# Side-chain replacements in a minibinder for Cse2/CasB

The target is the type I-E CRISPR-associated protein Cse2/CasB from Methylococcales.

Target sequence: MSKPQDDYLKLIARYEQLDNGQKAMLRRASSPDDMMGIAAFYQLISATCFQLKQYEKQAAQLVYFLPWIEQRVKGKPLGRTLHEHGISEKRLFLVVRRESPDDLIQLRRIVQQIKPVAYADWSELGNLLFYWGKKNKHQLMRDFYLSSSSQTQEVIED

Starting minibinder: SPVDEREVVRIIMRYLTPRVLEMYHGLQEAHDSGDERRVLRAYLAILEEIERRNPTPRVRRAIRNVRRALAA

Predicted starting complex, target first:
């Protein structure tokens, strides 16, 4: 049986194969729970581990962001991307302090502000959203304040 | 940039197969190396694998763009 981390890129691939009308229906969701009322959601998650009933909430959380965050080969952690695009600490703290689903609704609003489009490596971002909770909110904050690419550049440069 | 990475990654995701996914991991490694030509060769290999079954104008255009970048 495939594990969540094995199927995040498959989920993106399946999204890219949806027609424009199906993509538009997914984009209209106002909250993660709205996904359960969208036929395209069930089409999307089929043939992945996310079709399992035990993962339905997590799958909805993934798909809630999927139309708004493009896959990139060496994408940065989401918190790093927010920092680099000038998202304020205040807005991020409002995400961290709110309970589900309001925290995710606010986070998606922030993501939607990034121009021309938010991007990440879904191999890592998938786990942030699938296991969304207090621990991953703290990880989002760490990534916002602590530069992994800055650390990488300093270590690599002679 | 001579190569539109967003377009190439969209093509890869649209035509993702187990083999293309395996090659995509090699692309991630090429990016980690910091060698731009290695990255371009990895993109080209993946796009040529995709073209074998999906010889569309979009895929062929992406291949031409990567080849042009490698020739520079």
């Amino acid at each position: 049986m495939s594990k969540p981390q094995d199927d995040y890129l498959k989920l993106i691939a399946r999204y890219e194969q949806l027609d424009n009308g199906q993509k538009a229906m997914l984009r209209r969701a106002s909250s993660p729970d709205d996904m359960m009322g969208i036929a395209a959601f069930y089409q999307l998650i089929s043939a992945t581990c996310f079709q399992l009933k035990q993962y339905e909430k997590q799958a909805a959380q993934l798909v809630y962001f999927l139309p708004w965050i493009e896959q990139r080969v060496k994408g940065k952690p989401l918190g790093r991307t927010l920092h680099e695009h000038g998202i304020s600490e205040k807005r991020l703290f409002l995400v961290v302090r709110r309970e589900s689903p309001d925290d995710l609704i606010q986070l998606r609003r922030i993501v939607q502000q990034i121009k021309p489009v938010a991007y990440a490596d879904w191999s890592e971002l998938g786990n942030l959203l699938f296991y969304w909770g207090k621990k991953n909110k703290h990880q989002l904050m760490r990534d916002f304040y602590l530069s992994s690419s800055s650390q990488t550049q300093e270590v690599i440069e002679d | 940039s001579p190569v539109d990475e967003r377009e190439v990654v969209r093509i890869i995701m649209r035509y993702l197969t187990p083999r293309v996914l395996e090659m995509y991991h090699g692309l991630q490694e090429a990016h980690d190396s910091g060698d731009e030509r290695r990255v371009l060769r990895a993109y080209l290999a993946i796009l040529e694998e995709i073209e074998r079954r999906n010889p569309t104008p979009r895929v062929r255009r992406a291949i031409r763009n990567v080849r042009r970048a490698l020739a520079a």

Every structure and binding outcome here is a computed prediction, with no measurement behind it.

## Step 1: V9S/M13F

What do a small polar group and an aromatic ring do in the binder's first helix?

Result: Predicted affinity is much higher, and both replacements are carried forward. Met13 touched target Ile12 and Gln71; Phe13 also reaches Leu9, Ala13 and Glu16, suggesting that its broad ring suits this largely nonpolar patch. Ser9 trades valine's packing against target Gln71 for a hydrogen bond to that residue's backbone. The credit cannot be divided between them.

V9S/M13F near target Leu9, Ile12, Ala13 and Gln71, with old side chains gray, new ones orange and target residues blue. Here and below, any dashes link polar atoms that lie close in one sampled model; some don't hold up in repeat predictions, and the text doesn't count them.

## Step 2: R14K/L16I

# # # #

Set down the lines of the listing above verbatim, first line through the line containing "Predicted starting complex, target", inclusive; add no other lines.

Solution for this problem
# Side-chain replacements in a minibinder for Cse2/CasB

The target is the type I-E CRISPR-associated protein Cse2/CasB from Methylococcales.

Target sequence: MSKPQDDYLKLIARYEQLDNGQKAMLRRASSPDDMMGIAAFYQLISATCFQLKQYEKQAAQLVYFLPWIEQRVKGKPLGRTLHEHGISEKRLFLVVRRESPDDLIQLRRIVQQIKPVAYADWSELGNLLFYWGKKNKHQLMRDFYLSSSSQTQEVIED

Starting minibinder: SPVDEREVVRIIMRYLTPRVLEMYHGLQEAHDSGDERRVLRAYLAILEEIERRNPTPRVRRAIRNVRRALAA

Predicted starting complex, target first:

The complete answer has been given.